木槿的手顫抖著,就算閉上眼,她還能清楚的感受到手中水果刀的刀尖一點一點的陷進他的身體裡,還有血一滴一滴滴在冰冷地板上的聲音,可是始終,沒有聽到他哼一聲。她咬著唇,眼淚順著她的臉頰下來,她終於受不了的哭出聲鬆了手,這世上比死還絕望的就是和最愛的人反目成仇,他為什麼要把她變成今天這個樣子,恨他,卻無法狠得下心來手刃他,愛他,卻不能留下來和他廝守!
水果刀的尖端已經有一小截推進江少城的身體裡了,他忍著劇痛將刀拔出來,一手捂住傷口,一手將她攬到懷裡,下巴擱在她的頭頂,不斷的道歉:“對不起,木槿,對不起,相信我,我寧願所有的痛都由我來承受也不願意讓你受到一點傷害。
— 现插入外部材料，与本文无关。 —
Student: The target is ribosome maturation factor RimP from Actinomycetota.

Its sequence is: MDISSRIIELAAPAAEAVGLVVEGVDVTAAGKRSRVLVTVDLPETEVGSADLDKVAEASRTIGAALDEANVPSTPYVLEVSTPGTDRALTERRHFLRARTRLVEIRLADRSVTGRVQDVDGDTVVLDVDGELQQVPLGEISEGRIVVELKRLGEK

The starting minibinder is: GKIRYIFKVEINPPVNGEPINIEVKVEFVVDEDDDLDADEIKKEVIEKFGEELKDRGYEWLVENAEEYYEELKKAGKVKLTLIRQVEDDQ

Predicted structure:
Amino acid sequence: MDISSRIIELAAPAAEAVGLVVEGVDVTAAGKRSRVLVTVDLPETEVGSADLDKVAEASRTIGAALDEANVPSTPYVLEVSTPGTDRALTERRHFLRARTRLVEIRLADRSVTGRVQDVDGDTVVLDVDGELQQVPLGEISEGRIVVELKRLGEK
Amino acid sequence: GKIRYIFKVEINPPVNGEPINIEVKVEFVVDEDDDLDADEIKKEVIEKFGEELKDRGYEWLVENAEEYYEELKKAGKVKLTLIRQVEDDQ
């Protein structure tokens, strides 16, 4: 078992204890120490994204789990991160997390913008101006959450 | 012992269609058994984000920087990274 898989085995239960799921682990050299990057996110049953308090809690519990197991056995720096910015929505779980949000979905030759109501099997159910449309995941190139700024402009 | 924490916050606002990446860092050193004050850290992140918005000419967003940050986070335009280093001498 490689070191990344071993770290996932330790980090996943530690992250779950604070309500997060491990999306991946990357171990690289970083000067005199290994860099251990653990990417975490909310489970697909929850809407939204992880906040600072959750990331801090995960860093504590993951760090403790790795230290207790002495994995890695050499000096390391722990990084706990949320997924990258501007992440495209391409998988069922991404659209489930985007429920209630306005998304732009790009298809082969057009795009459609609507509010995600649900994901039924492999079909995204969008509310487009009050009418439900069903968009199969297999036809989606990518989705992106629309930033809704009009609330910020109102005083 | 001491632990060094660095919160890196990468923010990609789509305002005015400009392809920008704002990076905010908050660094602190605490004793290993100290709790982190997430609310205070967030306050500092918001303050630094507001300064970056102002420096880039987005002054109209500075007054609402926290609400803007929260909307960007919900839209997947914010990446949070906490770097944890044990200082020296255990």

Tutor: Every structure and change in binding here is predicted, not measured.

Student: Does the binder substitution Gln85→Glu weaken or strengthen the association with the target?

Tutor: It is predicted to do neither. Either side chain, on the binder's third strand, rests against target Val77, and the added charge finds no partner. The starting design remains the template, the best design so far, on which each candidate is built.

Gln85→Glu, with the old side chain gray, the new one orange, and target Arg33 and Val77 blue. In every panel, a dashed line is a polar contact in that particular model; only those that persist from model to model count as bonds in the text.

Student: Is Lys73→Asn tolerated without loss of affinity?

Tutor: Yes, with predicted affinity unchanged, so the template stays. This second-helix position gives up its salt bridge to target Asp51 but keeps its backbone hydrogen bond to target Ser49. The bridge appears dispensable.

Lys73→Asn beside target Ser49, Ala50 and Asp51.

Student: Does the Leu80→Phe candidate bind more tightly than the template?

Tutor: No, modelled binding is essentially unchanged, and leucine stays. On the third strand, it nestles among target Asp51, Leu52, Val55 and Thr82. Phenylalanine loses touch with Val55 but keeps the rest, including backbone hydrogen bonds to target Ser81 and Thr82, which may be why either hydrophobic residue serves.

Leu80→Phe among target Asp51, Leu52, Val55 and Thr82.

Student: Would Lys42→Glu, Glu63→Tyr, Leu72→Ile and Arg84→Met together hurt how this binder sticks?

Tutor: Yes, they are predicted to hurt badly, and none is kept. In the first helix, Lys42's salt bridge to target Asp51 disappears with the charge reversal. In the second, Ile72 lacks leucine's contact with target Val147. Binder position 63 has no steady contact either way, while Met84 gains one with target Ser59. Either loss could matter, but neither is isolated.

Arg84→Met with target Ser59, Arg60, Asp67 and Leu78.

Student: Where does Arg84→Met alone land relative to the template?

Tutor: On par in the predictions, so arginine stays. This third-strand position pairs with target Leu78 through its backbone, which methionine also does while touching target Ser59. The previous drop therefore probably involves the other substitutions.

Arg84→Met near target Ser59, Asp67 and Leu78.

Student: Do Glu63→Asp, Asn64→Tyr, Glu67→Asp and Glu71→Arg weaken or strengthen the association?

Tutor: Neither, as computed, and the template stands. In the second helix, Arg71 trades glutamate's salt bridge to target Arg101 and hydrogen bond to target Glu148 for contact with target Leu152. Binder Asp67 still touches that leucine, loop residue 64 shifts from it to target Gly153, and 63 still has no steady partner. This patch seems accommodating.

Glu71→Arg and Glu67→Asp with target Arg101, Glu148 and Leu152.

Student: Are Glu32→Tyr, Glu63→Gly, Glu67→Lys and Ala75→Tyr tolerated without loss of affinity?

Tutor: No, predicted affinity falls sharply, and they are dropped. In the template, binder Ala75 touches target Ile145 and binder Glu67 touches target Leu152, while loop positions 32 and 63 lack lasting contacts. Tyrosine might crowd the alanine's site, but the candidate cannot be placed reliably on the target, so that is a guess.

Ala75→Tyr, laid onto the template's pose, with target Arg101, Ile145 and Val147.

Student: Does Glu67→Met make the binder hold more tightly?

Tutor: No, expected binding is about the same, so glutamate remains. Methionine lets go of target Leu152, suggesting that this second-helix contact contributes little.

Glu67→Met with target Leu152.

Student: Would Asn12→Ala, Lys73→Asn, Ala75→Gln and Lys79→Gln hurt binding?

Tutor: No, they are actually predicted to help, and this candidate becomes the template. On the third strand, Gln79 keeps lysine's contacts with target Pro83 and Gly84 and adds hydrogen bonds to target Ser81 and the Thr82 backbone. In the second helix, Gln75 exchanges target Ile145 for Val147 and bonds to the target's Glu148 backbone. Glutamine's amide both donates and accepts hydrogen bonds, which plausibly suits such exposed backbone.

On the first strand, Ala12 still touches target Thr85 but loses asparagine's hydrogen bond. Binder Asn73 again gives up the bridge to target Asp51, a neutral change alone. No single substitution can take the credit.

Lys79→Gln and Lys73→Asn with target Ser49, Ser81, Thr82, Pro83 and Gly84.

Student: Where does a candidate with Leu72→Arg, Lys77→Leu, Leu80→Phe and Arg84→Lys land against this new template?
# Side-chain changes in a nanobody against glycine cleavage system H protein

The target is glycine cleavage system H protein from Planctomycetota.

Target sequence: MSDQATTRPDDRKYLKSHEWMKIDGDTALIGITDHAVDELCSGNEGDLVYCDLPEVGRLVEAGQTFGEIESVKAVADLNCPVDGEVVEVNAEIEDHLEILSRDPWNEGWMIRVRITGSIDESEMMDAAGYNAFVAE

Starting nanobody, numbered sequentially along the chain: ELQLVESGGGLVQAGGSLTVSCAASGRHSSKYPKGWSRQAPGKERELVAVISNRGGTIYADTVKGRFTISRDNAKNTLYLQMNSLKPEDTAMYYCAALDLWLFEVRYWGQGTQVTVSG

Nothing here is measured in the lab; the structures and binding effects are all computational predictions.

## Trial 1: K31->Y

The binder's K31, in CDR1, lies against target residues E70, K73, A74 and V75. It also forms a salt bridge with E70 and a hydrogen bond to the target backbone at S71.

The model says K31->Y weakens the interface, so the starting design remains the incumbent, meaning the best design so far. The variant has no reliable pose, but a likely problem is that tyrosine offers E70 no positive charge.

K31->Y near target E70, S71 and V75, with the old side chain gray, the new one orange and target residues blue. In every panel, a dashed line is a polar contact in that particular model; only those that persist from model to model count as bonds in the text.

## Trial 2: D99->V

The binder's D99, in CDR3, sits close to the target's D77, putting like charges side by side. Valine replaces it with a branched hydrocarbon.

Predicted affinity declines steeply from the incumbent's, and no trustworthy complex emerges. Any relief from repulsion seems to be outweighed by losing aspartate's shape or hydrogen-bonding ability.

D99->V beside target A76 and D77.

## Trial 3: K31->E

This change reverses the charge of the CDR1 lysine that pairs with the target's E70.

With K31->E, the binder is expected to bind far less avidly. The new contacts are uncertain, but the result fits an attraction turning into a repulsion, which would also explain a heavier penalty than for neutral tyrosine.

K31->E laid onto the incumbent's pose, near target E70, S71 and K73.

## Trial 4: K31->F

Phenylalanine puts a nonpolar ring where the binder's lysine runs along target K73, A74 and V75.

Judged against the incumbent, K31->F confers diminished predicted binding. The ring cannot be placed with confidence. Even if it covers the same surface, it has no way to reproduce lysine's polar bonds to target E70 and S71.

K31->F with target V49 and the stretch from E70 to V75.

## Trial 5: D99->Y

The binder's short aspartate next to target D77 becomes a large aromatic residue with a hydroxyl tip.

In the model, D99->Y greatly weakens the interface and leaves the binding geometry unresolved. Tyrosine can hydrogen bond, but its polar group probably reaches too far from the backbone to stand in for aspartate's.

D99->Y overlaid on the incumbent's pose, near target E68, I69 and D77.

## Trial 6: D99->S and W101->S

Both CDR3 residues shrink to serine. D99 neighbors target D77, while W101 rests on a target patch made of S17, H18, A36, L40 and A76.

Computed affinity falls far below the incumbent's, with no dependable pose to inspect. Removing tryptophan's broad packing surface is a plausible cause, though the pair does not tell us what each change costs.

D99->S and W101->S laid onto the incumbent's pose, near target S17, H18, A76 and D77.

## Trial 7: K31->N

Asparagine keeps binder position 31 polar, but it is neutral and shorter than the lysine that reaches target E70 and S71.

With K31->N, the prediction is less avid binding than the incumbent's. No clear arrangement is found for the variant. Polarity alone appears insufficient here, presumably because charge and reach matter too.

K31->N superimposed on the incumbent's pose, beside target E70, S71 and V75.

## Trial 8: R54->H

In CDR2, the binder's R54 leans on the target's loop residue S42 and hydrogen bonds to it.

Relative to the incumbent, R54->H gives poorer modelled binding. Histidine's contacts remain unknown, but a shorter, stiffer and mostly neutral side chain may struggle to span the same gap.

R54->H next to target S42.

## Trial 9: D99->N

你可以恨我,但我不能讓你離開,記得嗎,結婚的時候,我們說過,生死與共,福禍相隨,這一生你我都不能放手。”
木槿只是在他懷裡哭,什麼誓言,什麼承諾,她通通都不想再信了,可是過去他說過的話,過去那些快樂的片段為什麼依然還在她腦海里,生生的凌遲著她!
☆、第一百一十二章她也會處處防著他了!
坐在小區的涼亭里,木槿迎著初夏黃昏的落日伸出手,光線從她的指間穿過,她以前就很愛做這樣的動作,那時候看著手上象徵著永恆的婚戒在太陽光下折射出璀璨的光線,總會傻傻的笑。現在戴著戒指的那隻手已經空空如也,龍在岩帶著她從木家逃出來的那一晚,她就把手上的那枚戒指摘下來扔了,這世上再也沒有東西可以代表永恆!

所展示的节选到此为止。